Action item:
Looking at the data, count the lines where the word "kept" occurs and answer with only the number.

(Records drawn from a dataset)
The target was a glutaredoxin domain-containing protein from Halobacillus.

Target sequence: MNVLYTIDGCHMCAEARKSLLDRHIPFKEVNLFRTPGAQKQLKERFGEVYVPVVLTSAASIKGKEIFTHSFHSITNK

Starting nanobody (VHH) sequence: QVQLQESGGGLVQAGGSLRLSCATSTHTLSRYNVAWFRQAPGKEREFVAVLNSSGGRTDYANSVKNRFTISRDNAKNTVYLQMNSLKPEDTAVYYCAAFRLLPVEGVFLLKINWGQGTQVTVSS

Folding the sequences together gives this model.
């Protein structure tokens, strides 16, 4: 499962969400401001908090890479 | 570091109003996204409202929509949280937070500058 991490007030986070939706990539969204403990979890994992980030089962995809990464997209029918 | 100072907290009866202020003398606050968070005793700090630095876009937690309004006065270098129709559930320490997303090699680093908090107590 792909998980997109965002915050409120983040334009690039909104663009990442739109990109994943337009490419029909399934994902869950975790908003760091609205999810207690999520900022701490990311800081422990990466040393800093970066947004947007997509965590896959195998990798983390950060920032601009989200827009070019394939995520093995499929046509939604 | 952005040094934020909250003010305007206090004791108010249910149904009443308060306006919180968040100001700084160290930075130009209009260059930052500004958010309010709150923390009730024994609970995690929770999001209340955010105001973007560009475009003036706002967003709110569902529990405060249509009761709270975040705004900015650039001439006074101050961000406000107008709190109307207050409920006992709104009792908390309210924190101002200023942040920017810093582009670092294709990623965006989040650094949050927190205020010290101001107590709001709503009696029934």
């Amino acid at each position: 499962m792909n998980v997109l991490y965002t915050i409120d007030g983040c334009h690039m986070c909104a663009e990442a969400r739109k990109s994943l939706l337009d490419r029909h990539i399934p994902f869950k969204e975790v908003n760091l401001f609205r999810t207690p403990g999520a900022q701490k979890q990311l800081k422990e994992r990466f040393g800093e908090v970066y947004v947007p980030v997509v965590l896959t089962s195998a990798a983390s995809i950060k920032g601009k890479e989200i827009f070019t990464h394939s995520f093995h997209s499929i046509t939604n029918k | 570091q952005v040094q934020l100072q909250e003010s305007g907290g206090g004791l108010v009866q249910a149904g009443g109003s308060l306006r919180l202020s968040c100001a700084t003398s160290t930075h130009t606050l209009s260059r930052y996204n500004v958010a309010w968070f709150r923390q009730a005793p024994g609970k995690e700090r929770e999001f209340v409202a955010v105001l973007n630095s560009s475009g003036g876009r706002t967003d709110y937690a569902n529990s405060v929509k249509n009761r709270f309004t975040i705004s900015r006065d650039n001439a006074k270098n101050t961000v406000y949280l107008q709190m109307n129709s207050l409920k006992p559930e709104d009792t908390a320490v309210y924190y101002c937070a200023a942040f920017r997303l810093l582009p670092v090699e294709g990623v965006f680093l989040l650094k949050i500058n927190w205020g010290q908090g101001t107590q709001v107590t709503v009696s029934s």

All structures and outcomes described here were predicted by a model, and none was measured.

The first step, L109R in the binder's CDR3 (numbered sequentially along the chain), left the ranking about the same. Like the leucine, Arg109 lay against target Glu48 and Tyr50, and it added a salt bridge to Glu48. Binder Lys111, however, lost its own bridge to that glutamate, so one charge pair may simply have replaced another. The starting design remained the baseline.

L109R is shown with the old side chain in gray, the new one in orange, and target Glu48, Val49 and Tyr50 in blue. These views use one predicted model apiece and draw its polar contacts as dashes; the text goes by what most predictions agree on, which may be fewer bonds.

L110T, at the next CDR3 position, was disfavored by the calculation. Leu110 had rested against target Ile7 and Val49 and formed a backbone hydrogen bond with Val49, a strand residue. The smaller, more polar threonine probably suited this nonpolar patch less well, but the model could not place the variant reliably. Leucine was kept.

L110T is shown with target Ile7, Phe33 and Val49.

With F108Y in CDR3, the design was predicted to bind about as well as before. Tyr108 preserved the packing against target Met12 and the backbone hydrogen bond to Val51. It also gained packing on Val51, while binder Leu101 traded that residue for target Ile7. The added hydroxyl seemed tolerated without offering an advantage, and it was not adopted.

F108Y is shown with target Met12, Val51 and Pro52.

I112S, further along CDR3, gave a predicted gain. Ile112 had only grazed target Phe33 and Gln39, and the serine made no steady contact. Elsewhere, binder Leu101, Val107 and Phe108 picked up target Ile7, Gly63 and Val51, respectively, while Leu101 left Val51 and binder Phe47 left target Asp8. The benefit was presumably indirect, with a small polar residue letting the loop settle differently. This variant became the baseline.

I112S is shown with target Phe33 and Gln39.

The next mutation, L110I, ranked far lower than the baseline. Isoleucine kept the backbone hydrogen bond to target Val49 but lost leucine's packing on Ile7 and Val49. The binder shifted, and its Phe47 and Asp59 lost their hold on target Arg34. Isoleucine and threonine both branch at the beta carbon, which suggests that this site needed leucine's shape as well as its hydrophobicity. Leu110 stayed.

Finished task:
2